**Supplied information**
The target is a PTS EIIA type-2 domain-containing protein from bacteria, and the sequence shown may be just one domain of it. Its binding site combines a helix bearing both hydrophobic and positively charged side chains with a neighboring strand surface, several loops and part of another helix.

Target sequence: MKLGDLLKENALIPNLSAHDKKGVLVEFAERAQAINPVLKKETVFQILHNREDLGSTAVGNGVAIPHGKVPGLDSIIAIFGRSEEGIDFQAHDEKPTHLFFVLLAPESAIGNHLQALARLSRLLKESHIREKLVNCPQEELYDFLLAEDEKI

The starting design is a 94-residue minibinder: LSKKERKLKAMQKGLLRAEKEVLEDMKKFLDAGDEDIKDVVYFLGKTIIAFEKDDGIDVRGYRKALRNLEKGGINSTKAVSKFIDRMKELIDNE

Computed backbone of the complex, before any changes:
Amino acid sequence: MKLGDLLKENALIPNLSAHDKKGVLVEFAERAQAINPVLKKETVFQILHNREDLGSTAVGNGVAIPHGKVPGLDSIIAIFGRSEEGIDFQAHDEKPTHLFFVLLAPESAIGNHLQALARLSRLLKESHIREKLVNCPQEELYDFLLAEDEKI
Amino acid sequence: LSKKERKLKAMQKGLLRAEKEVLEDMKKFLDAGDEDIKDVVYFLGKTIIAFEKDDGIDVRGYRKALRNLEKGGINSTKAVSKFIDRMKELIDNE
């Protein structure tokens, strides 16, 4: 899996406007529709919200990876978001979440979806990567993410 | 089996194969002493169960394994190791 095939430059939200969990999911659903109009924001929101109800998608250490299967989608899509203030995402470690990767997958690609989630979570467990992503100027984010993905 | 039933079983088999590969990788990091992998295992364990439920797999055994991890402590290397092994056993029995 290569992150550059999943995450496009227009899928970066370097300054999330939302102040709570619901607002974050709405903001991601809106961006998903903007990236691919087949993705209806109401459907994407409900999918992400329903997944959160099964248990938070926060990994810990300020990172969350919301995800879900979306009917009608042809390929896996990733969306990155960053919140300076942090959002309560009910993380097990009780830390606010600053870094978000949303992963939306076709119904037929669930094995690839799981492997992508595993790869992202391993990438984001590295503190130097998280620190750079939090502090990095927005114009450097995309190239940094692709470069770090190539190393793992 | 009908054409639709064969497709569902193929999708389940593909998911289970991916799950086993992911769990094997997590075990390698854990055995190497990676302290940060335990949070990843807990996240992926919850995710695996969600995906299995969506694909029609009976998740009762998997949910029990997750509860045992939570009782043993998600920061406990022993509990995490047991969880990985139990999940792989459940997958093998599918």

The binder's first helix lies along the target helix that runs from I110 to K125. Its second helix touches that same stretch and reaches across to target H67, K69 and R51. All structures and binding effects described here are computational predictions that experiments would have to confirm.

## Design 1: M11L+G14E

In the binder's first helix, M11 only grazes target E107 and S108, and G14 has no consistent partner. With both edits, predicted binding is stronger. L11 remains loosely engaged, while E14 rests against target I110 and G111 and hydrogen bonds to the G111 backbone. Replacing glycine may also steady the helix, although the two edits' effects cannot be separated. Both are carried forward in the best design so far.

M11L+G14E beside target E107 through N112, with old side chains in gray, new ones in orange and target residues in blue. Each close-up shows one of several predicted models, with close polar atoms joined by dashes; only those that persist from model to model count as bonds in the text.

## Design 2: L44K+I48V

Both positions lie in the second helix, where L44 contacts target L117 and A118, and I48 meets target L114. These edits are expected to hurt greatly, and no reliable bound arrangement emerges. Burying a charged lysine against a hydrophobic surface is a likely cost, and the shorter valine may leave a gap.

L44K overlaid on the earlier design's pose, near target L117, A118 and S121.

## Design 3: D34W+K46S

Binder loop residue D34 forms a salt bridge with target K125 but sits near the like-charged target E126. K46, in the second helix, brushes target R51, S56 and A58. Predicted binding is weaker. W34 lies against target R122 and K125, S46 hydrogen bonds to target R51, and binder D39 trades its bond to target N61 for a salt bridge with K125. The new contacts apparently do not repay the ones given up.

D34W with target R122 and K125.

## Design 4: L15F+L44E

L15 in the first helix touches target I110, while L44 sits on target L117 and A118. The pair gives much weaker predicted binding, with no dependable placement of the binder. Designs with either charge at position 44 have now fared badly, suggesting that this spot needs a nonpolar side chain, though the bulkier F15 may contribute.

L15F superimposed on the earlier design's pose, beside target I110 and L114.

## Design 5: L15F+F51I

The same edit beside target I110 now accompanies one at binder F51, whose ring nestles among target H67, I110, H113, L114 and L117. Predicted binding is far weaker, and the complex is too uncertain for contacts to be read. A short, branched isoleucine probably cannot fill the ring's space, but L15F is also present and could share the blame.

**Aim of the task**
What you return should consist solely of the lines from the one containing "## Design 5: L15F+F51I" through the end of the entries above, reproduced exactly.

**Answer to this task**
## Design 5: L15F+F51I

The same edit beside target I110 now accompanies one at binder F51, whose ring nestles among target H67, I110, H113, L114 and L117. Predicted binding is far weaker, and the complex is too uncertain for contacts to be read. A short, branched isoleucine probably cannot fill the ring's space, but L15F is also present and could share the blame.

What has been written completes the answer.